Ok, it seems like I was looking at the wrong place to put the query. Not query() but :
def get(self, subj: str) -> List[List[str]]:
"""Get triplets."""
...
The implementation in nebulagraph.py is scary!
Fool Danny, I forgot to put a logger bit in to check what gets returned there.
In simple.py :
def get(self, subj: str) -> List[List[str]]:
"""Get triplets."""
return self._data.graph_dict.get(subj, [])
Wey mentions 'flattened' around get_rel_map(), where the subject is given with a list of associated rel, obj. But this looks less flat.

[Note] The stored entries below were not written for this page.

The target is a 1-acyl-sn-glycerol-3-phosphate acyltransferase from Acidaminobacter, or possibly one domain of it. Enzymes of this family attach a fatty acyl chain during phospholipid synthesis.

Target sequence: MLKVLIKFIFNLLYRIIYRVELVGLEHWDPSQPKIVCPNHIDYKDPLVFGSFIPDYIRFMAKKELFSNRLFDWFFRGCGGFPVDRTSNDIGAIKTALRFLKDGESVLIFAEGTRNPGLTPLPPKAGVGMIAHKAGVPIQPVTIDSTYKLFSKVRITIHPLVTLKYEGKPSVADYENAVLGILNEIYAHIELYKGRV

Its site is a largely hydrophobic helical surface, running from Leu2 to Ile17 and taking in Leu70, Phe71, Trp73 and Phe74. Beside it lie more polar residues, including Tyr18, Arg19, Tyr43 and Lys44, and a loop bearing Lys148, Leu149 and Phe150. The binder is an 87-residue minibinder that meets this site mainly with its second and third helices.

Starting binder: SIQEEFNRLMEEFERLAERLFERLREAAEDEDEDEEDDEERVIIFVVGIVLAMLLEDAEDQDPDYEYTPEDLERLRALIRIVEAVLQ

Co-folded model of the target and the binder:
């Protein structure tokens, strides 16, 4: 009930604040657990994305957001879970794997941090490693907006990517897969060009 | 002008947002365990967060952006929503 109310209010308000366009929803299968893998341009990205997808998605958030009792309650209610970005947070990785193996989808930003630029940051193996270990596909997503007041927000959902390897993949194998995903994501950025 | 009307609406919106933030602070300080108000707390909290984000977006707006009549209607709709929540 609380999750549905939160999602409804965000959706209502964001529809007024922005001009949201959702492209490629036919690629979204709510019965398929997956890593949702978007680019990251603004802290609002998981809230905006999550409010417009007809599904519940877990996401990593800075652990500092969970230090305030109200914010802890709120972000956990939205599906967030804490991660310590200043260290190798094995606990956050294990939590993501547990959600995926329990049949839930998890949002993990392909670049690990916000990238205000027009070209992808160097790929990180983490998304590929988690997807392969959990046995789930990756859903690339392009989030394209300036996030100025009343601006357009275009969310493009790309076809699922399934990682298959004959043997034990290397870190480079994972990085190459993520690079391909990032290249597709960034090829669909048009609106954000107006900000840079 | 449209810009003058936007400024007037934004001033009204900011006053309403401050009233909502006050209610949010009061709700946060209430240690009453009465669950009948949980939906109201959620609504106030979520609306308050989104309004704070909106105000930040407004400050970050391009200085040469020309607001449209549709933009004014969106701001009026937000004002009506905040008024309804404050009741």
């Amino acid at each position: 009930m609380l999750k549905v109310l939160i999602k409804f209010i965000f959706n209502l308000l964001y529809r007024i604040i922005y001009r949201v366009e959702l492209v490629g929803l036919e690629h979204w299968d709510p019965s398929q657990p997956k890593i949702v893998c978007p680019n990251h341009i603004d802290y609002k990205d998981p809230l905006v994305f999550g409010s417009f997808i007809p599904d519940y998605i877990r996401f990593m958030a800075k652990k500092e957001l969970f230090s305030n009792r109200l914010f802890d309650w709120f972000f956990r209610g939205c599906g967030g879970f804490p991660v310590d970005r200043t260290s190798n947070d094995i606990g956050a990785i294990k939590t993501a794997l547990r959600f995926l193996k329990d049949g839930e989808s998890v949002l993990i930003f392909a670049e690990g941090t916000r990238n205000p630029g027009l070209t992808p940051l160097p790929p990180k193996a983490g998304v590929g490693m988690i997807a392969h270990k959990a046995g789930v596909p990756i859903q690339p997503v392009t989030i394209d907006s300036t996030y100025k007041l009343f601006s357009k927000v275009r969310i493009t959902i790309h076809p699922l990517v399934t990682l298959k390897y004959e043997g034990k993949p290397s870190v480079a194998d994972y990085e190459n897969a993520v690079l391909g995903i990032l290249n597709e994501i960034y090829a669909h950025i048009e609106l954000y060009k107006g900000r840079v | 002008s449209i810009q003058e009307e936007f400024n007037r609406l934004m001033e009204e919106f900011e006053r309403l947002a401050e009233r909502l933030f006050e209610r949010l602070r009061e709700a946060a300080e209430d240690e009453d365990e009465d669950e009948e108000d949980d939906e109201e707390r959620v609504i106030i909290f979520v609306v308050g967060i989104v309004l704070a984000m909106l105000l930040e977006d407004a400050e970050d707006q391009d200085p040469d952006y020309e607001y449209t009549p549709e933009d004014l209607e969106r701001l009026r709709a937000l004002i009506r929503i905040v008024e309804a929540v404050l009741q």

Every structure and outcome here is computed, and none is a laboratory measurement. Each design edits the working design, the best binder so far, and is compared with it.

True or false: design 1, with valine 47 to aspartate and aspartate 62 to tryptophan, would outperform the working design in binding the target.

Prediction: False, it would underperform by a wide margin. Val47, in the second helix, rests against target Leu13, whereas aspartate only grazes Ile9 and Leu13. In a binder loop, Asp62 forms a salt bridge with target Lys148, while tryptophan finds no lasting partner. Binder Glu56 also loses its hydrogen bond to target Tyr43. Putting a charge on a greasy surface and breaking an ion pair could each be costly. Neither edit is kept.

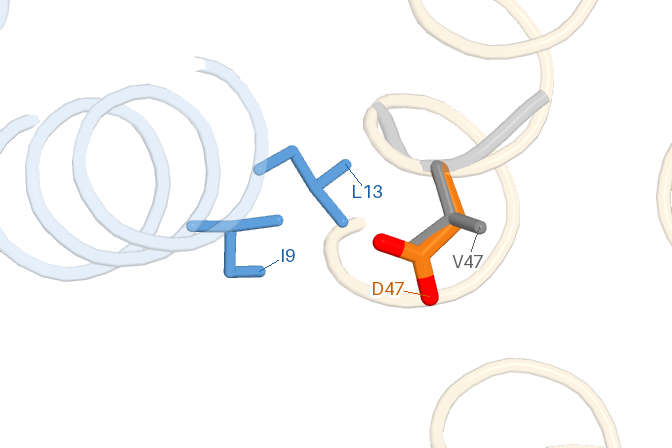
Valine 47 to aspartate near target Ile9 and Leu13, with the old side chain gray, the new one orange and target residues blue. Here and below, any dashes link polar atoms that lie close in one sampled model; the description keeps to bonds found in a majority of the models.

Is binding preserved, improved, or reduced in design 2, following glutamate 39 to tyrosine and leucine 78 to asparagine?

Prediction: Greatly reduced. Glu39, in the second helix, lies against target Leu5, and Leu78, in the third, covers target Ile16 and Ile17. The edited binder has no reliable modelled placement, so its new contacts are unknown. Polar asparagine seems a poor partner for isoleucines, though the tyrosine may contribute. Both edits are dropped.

I'll assume for now, if data =
"one", "two", "three"
"one", "two", "four"
"two", "two", "four"
get('one') will return :
[[`one', 'two', 'three'], ['one','two','four']]
Now I'm confused. I did put a logger into get(), list of lists, lol. Nothing came out.
Ok, I'll make a helper method that acts as above, see where it go when I can see the behaviour again.
@prefix er: http://purl.org/stuff/er# . @base http://purl.org/stuff/data .
Query like :
PREFIX er: <http://purl.org/stuff/er#>
BASE <http://purl.org/stuff/data>
SELECT DISTINCT ?rel ?obj WHERE {
GRAPH <http://purl.org/stuff/guardians> {
?triplet a er:Triplet ;
er:subject ?subject ;
er:property ?property ;
er:object ?object .
?subject er:value ?subj_string .
?property er:value ?rel .
?object er:value ?obj .
}
}
Ok, that worked via Fuseki's UI. For code, replace ?subj_string with {subj}. Put it in def sparql_query(self, query_string):
sparqlwrapper will not doubt need help producing what I want, need to RTFM there, results.response somewhere - if it's available as a list of lists that'd be nice.
I'm using GET method, I don't like POST unless really necessary (it's floppy in the spec).
I must make an endpoint-focused test for this
Wired in to get(), that'll do for today.